Austerity Measurement: Fuck The Rich; Or, Polls Show Most Americans Agree With This Headline

—by , December 15, 2010

As Chris Rock once said (over and over again, as is his style), “I’m not talking ’bout rich, I’m talking ‘bout wealthy.” Everyday Americans have a different perspective about who’s rich and who isn’t. Are you rich? Odds are you’re not. And even if you were, you might not admit to it. In fact, ask the person sitting next to you if they’re rich. They could earn five times what you do, but it’s likely they don’t consider themselves rich. Just overtaxed.

That said, Americans believe that the rich should be on the hook for deficit reduction rather than the austere measures outlined in the President’s deficit reduction panel. According to a recent Bloomberg national poll, Americans don’t want higher gas taxes, reductions in farm subsidies, elimination of tax breaks (such as mortgage deductions) or decreases in Medicare/Medicaid or Social Security benefits. What they do want is means-testing (meaning a reduction of benefits for the wealthy), a higher cap on wages subject to payroll taxes, ending tax cuts for the wealthiest Americans and imposing higher capital gains tax.

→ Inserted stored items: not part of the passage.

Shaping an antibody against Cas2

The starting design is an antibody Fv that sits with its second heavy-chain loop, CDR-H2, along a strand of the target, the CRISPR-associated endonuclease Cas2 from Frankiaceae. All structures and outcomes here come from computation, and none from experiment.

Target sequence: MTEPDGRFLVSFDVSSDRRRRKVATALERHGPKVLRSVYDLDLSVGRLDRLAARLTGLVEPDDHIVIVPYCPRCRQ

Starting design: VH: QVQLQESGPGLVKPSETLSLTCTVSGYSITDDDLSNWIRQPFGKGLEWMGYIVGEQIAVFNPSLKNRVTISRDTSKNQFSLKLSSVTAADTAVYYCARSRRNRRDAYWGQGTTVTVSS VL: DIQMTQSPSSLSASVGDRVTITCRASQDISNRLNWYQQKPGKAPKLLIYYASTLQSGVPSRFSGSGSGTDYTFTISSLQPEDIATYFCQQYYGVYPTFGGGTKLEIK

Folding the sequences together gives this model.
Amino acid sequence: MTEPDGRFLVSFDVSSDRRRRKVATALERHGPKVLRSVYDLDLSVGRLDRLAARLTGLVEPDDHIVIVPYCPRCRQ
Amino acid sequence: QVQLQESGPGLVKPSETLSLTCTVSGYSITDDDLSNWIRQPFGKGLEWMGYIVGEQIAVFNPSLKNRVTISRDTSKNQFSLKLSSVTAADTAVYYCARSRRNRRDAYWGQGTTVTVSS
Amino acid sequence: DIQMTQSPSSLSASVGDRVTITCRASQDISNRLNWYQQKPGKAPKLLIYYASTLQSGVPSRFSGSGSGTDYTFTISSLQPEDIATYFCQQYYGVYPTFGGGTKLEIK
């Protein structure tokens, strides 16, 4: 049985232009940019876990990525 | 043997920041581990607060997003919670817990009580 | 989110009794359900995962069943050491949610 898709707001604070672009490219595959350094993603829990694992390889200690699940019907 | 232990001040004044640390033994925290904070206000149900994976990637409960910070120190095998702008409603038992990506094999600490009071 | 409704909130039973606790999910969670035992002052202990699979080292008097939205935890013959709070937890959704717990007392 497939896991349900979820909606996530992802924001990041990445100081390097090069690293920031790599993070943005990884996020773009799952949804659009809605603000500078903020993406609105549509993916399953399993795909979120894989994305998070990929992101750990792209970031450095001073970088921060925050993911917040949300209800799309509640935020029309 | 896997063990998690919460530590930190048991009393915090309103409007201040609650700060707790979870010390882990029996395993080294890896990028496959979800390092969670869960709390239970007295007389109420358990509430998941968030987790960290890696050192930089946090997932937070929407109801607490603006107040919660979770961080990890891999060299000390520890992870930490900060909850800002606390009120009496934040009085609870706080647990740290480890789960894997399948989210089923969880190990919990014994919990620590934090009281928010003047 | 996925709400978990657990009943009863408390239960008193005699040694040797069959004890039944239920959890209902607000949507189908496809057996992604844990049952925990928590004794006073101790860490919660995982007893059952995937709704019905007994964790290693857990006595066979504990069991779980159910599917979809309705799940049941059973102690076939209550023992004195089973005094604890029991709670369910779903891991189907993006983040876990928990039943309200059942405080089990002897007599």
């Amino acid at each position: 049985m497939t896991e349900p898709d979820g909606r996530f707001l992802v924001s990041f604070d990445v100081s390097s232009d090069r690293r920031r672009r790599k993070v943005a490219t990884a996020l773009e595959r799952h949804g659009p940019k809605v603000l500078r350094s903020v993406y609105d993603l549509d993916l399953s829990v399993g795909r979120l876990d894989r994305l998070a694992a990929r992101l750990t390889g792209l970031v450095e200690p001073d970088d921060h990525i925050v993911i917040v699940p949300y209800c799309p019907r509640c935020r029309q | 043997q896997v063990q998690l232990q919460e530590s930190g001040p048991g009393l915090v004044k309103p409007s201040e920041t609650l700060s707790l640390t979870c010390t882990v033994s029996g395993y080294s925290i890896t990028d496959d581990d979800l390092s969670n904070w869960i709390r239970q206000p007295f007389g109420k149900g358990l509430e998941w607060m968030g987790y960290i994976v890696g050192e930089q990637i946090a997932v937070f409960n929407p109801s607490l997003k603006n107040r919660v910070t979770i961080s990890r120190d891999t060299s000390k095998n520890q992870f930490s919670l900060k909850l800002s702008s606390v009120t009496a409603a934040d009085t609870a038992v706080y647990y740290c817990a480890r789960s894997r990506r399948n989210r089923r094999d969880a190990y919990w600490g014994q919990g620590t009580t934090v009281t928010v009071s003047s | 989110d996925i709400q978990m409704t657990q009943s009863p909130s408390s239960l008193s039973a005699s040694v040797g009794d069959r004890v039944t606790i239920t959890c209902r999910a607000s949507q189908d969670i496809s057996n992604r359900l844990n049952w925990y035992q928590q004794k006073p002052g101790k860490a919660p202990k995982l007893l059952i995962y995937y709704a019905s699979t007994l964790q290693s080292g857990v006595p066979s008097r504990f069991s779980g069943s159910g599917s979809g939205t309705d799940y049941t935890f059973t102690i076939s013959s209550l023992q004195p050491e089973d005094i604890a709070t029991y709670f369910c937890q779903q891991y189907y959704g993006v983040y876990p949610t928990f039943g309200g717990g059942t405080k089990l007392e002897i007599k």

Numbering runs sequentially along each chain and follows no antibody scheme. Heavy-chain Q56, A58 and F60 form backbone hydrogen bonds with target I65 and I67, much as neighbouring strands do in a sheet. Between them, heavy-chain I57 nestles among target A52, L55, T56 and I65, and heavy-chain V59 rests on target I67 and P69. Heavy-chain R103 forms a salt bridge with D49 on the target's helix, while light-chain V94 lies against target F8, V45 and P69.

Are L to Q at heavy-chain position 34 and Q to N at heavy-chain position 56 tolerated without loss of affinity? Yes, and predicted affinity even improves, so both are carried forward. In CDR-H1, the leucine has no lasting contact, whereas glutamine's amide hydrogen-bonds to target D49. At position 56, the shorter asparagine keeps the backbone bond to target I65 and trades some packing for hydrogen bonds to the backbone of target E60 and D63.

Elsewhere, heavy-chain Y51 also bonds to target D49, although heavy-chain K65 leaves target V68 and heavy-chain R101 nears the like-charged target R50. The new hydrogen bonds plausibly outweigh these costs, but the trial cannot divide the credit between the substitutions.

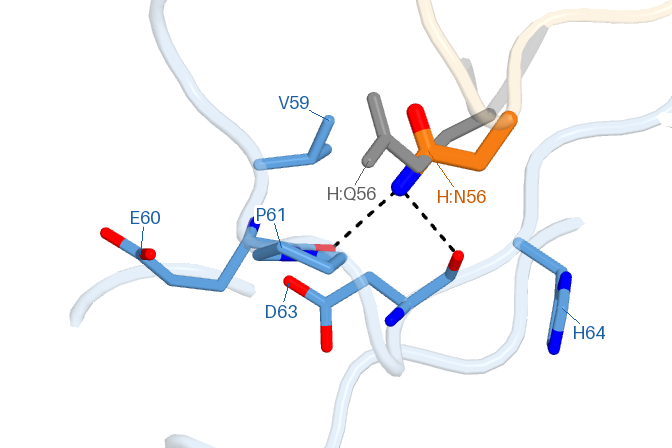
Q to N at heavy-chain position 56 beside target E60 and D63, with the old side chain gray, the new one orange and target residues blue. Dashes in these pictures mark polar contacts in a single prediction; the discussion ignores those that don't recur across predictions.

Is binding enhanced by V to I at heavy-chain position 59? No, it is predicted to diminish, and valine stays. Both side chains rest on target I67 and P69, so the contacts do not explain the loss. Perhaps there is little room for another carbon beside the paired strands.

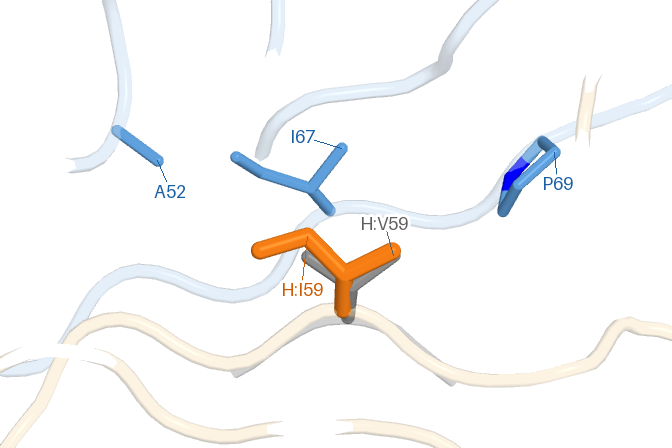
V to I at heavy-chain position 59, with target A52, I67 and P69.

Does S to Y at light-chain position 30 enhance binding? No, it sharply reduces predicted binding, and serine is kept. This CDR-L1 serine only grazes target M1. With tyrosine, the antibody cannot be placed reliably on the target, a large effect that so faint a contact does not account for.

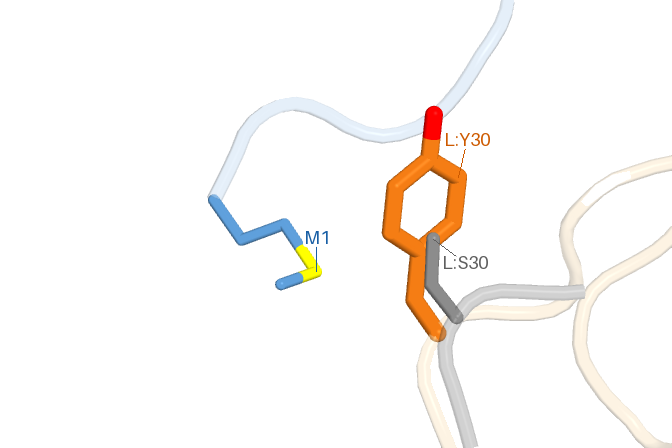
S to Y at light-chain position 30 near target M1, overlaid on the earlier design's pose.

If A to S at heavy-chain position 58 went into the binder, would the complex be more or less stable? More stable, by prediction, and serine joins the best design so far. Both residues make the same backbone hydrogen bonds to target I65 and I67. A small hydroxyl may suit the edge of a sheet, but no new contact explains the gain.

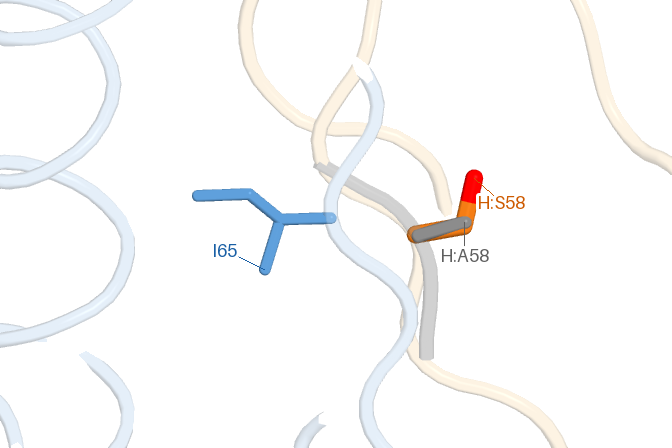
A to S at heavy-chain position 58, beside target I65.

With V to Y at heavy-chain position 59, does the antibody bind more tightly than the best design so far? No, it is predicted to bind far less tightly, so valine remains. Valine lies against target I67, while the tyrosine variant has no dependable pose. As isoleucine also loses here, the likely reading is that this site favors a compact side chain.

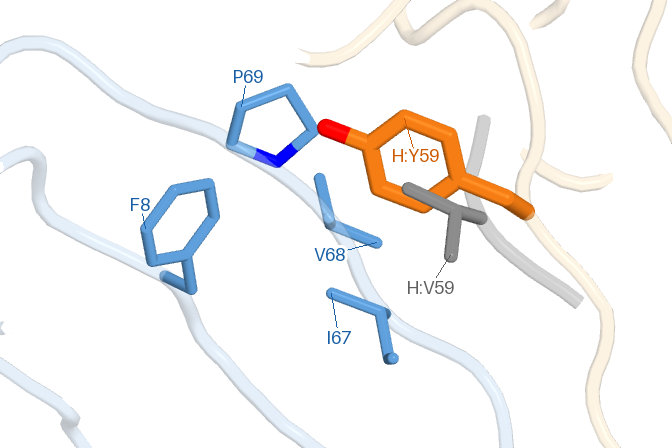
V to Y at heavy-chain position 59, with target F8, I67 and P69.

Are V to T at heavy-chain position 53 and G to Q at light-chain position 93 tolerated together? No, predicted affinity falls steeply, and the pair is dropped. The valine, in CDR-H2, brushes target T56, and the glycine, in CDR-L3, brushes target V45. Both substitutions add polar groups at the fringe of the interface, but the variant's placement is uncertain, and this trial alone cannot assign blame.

If you don’t trust that poll, there are others. This time last year, Vanity Fair and 60 Minutes conducted a poll asking ‘If the Obama administration proposed a 50 percent tax or higher on the income of the wealthiest millionaires, would you support it?’ Better than 50 percent said ‘Yes,’ with that number varying expectedly based on the answer’s reported income. Another poll suggests that over 80 percent of Barack Obama’s supporters oppose the Bush tax cut extension for the highest earners that seems poised to pass both the House and Senate and garner the President’s signature.

While Obama has brought in the Big Dog, former President Bill Clinton, to endorse the policy in a very unusual, “Let’s hear what Dad has to say about it” moment at an impromptu press Q&A session in the White House conference room, he’s started a dialogue on changes to the tax code that he’d like to see continued by Congress in the upcoming year. Whether they’ll be willing to work with him is a different matter entirely, but if it’s anything like the budget neutral tax code simplification that Reagan signed off on in the ’80s, the road to even-higher deficits in the future will be paved by Obama’s good intentions. That’s due to the ongoing legislative creep that added a great deal of the breaks eliminated by tax reform back into the tax code, making the code no longer budget neutral but instead putting the country’s finances further into the red.

And who’s perched on the shoulders of members of Congress suggesting tax breaks for companies, investments and estates? The rich.

Seriously, fuck those guys.

Who else is there to blame deficits on in the first place? The Chinese who lent us all the money? As taxes have gradually decreased for the wealthiest over the last 30 years, budget deficits have skyrocketed. The richest 10 percent of Americans went from having roughly between 30 and 35 percent of the country’s wealth from the early 1940s until 1987. Now, they command almost 45 percent of the nations’ wealth. The top 20 percent now possesses 85 percent of America’s total wealth, and the top 40 percent possesses 95 percent.

The craziest part is we don’t even believe it. Across political and economic situations, Americans believe that only 60 percent of the wealth is held by the richest 20 percent, and that the bottom 20 percent holds maybe 3-4 percent of the total wealth. Most believe that the bottom 40 percent has more wealth than the middle 20 percent has in reality.

The bottom 40 percent barely charts. Maybe 1 percent.

So as billionaires who make only $1 in salary and give away half their fortunes are fawned over in the media, their accountants are busy reducing their tax contributions through a myriad of stock options and deductions that convert as much income as possible into the speculative capital gains bracket (which has been at an all-time historical low of 15 percent for ten years). Meanwhile, no company makes capital investments in public spaces or job creation (see every stadium built over the last twenty years, for instance) without massive tax incentives, further siphoning dollars from government coffers.

And the Republicans elected on the basis of fiscal prudence and deficit reduction have just coordinated a deal to spend more money in unemployment benefits in exchange for foregoing tax revenue because they wouldn’t accept tax cuts for the richest Americans.

On a human level, it’s hard to point fingers. If someone can take advantage of a tax incentive, they’re going to. No one blames the working single mother for counting her pennies, why would someone blame the oil magnate for counting his villas and ensuring he’s getting the best possible deductions on all that land ownership? And heating all those pools adds up, after all.

But when it comes down to it, rich people, whoever you are, fuck you guys. Before you all emigrate, have your butlers throw some change in the deficit reduction buckets at the green grocer. It’s manned by that bell-ringing Uncle Sam.